A new report released this week from the Berkeley Center for Labor Research and Education at the University of California finds that some 75 percent of people receiving government assistance live in a household headed by a person who works.
But even with this assistance, families have other unseen costs. For example, a mother might need to commute a long distance to take her children to a clinic that accepts Medicaid and spend all day in the waiting area. Transportation, health-care co-pays and time are just some of the buried costs that poor families incur even when they're getting help.
Plus, not only do taxpayers pay into the system that helps these families when moms and dads look for stable work or go to school, we taxpayers are also, in essence, writing checks to some of the nation's largest corporations that use these low-wage workers to beef up their profit margins.
"This is a hidden cost of low-wage work," Ken Jacobs, chairman of the Berkeley Center and a co-author of the report, told The New York Times of the study's findings.
Of course, this argument is a non-starter here in Mississippi, where the stingy Republican-led Legislature does everything in its power to stymie programs designed to help the needy.
At the risk of paying lawmakers what they would perceive as a compliment, the Legislature is a lot like those publicly traded multinational companies. While the GOP leadership runs all over the state this election season hollering about fiscal restraint—in the way that corporate executives beat their chests about stock dividends at shareholder meetings—it's important to point out the hidden cost of that so-called restraint, particularly on education.
Since the Legislature created the MAEP formula to provide the minimum amount of education funding, lawmakers have fully funded it just twice. Since the last time public education was fully funded, the compounded shortfall is creeping toward the $2 billion mark.

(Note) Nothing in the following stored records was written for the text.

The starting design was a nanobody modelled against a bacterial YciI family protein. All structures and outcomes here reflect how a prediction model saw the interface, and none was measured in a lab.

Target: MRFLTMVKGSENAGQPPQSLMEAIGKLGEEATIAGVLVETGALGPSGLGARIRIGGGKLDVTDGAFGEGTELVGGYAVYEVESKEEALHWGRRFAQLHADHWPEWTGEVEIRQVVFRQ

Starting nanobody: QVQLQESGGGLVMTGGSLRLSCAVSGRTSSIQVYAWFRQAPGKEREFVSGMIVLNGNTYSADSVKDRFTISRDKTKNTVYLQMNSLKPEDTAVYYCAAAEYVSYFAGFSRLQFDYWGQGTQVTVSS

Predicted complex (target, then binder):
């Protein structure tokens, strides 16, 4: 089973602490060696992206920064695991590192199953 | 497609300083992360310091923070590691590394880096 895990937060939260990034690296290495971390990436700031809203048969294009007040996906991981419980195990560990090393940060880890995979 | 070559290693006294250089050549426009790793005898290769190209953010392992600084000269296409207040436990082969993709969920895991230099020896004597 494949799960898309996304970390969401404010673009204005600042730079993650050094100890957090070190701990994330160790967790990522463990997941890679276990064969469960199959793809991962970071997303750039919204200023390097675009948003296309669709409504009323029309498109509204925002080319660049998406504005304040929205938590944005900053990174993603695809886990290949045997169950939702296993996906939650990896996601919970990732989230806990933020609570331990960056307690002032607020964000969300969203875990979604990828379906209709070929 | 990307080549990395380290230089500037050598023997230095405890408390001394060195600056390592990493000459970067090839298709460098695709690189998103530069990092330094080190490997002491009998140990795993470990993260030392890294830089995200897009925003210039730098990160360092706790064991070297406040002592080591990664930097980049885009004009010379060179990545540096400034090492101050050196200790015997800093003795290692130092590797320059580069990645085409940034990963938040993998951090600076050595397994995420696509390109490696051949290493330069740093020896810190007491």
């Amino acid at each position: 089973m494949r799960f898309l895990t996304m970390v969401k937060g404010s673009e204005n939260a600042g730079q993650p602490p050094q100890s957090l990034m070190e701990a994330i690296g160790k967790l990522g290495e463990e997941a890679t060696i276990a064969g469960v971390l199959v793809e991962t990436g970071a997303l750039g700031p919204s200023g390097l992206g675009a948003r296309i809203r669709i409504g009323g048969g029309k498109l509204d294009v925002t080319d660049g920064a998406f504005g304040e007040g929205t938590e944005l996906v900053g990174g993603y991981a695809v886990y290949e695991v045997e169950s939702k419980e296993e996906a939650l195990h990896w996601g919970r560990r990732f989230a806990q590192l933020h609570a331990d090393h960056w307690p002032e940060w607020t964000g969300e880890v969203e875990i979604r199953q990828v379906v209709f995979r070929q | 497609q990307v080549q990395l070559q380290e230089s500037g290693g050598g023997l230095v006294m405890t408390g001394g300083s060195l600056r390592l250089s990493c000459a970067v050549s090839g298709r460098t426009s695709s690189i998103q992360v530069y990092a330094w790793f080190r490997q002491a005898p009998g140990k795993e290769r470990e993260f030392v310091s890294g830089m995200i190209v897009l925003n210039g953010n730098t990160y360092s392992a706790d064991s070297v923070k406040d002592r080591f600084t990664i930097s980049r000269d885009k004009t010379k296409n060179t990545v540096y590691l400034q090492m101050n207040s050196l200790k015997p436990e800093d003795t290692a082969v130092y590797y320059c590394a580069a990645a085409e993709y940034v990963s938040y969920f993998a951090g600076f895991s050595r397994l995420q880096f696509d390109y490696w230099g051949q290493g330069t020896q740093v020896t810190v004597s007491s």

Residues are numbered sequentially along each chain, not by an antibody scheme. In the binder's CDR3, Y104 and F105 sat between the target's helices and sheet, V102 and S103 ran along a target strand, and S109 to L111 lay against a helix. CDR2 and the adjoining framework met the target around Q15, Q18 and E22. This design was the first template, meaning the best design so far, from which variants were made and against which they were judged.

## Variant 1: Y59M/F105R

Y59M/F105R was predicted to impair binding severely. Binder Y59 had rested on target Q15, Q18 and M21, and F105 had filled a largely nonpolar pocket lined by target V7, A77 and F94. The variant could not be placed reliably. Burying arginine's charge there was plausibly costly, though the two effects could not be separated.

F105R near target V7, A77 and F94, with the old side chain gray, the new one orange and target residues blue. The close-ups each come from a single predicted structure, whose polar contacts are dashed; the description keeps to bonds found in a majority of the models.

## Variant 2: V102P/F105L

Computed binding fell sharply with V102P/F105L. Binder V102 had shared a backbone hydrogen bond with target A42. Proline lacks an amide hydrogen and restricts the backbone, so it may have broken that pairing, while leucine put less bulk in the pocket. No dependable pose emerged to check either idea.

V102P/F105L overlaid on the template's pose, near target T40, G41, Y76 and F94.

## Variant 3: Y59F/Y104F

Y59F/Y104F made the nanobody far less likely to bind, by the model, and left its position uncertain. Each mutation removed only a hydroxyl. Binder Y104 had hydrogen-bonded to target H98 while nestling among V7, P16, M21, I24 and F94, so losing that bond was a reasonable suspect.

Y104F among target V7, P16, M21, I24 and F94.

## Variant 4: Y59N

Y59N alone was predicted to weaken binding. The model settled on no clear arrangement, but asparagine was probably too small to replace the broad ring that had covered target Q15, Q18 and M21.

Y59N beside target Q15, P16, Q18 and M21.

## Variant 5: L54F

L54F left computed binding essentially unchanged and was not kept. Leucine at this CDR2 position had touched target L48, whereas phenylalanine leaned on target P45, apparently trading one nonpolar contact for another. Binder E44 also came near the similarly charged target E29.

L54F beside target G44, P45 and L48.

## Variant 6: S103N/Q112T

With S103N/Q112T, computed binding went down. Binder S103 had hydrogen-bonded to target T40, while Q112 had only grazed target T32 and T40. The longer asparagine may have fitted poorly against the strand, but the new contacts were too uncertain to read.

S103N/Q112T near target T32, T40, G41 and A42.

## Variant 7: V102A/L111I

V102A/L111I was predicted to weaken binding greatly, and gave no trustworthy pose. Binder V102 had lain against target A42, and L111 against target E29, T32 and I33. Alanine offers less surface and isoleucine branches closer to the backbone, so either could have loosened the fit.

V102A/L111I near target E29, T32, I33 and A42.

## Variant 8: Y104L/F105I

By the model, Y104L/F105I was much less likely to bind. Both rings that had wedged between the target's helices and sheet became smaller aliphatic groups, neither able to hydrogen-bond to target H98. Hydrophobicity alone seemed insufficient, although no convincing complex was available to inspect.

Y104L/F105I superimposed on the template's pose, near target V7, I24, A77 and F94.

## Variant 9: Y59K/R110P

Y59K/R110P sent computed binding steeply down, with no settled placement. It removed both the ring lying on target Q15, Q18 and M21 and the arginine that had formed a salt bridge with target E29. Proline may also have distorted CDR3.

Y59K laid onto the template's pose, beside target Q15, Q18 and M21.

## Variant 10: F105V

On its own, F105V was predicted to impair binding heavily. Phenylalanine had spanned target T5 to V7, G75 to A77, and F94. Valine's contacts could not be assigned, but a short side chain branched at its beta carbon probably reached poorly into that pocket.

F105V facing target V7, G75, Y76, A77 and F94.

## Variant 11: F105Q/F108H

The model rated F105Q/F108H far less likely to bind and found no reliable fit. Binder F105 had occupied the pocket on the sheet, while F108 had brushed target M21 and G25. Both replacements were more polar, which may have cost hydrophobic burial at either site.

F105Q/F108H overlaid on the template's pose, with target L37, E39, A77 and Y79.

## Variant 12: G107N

That sum is essentially a tax on school district and local taxpayers, which is ironic considering how badly legislative Republicans claimed to want to lower taxes this year. Because JPS's budget comes from City of Jackson millage rates, local property taxpayers are ultimately on the hook if the district needs to increase its budget request due to insufficient funding.
Jacksonians cannot afford any more tax increases, nor can most Mississippians. There's little we can do about it now that the session is over, but we encourage voters to question office seekers—newcomers and incumbents—who talk about tax relief and fiscal responsibility when it comes to education funding.
After all, even though lawmakers think they saved money on failing to fund MAEP, in the end, we're all going to pay for that failure somehow.